• [About this exercise]: Transcribe the material from its first line onward, ending with the line that contains "Target, a histidine" and adding nothing beyond it.

• [Data extract]:
--- START ---

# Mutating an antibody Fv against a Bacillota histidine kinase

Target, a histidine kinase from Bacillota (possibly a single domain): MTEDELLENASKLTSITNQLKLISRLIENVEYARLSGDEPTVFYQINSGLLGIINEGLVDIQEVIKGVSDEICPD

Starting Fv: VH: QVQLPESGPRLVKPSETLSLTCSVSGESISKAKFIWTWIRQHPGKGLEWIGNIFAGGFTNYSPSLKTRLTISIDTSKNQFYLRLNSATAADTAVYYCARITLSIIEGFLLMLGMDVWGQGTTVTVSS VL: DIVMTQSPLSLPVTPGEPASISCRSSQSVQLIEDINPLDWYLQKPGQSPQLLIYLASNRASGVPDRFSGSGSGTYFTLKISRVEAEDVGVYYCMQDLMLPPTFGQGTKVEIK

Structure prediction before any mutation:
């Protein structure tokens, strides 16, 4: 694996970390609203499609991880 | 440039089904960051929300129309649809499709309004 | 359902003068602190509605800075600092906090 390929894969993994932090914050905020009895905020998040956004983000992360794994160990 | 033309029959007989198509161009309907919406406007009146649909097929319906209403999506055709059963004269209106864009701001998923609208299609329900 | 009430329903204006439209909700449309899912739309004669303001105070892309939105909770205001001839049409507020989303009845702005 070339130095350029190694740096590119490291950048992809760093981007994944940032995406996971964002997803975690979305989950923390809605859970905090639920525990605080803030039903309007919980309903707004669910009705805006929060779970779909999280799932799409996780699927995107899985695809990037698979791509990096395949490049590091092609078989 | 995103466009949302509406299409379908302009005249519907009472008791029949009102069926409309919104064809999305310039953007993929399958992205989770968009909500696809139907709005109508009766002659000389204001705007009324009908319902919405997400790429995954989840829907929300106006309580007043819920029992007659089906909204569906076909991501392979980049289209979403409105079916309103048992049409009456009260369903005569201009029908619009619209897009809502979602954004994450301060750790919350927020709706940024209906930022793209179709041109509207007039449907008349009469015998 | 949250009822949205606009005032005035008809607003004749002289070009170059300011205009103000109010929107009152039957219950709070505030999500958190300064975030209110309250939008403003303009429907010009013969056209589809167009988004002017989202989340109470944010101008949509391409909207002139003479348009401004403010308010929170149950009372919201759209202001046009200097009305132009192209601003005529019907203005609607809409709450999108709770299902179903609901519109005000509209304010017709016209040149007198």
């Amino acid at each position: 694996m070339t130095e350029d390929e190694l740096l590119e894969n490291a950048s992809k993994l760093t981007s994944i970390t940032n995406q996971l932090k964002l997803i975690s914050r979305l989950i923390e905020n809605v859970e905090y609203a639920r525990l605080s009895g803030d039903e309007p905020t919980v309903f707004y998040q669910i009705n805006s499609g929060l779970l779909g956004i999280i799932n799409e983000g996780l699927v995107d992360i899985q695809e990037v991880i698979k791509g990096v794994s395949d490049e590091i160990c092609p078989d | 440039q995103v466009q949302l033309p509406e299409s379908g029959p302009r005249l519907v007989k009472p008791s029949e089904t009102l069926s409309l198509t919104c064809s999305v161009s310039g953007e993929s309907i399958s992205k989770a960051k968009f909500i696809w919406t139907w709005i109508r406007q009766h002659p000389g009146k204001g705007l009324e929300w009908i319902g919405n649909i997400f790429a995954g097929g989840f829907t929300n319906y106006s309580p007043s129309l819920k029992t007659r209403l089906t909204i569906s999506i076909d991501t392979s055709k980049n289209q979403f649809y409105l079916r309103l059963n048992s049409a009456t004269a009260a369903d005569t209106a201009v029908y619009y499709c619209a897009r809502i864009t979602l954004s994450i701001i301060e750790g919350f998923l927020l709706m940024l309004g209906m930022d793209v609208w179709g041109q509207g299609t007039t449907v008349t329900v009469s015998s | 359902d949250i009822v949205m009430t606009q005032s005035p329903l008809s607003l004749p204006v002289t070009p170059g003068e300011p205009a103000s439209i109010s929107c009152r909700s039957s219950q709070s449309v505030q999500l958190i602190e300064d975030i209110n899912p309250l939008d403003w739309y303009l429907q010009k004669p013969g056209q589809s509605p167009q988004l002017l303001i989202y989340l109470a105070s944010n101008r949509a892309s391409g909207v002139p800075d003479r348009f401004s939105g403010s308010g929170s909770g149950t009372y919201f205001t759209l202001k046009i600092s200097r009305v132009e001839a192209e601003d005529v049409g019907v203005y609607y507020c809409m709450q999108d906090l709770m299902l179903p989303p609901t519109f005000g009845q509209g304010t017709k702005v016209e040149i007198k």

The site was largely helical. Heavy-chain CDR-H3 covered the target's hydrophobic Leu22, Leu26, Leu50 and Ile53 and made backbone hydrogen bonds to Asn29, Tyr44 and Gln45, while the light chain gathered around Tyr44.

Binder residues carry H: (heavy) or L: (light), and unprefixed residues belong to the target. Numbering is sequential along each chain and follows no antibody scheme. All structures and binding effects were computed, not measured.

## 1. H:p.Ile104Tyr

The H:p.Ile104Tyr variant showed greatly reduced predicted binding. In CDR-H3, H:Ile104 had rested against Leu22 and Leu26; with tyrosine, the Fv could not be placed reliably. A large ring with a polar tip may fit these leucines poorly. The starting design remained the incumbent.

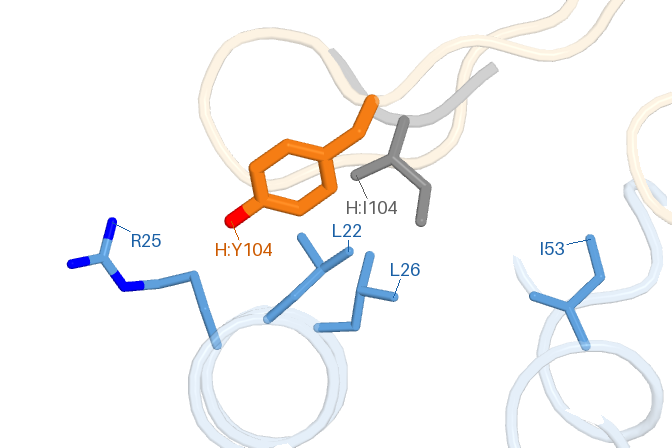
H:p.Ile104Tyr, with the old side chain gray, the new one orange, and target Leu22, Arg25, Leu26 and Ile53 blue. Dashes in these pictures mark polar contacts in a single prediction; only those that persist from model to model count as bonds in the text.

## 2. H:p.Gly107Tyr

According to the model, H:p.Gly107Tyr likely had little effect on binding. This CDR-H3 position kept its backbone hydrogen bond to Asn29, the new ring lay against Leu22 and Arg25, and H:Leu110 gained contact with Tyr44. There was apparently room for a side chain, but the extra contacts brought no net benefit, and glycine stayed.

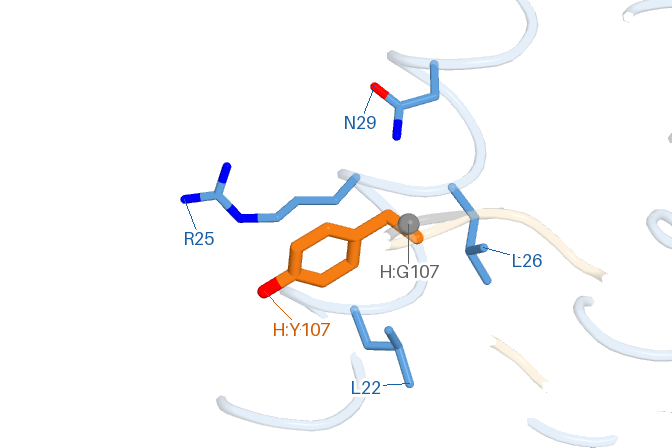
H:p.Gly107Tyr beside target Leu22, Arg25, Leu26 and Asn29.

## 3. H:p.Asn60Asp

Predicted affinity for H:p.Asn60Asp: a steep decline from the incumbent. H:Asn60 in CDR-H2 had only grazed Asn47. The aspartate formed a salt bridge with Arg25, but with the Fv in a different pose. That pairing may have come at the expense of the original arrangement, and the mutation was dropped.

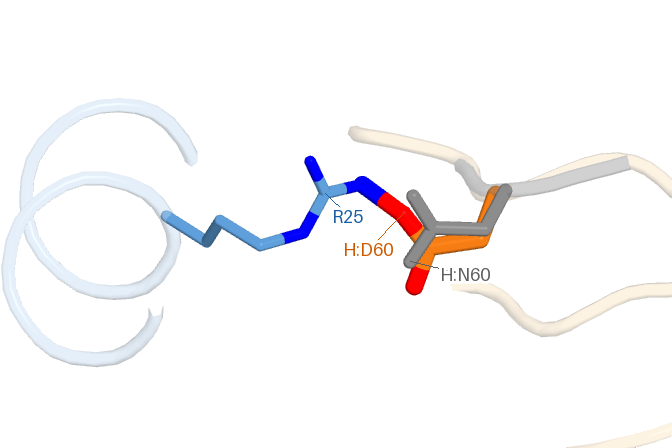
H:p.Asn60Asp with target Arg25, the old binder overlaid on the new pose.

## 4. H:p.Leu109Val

--- END ---

• [Result of this exercise]:
# Mutating an antibody Fv against a Bacillota histidine kinase

Target, a histidine kinase from Bacillota (possibly a single domain): MTEDELLENASKLTSITNQLKLISRLIENVEYARLSGDEPTVFYQINSGLLGIINEGLVDIQEVIKGVSDEICPD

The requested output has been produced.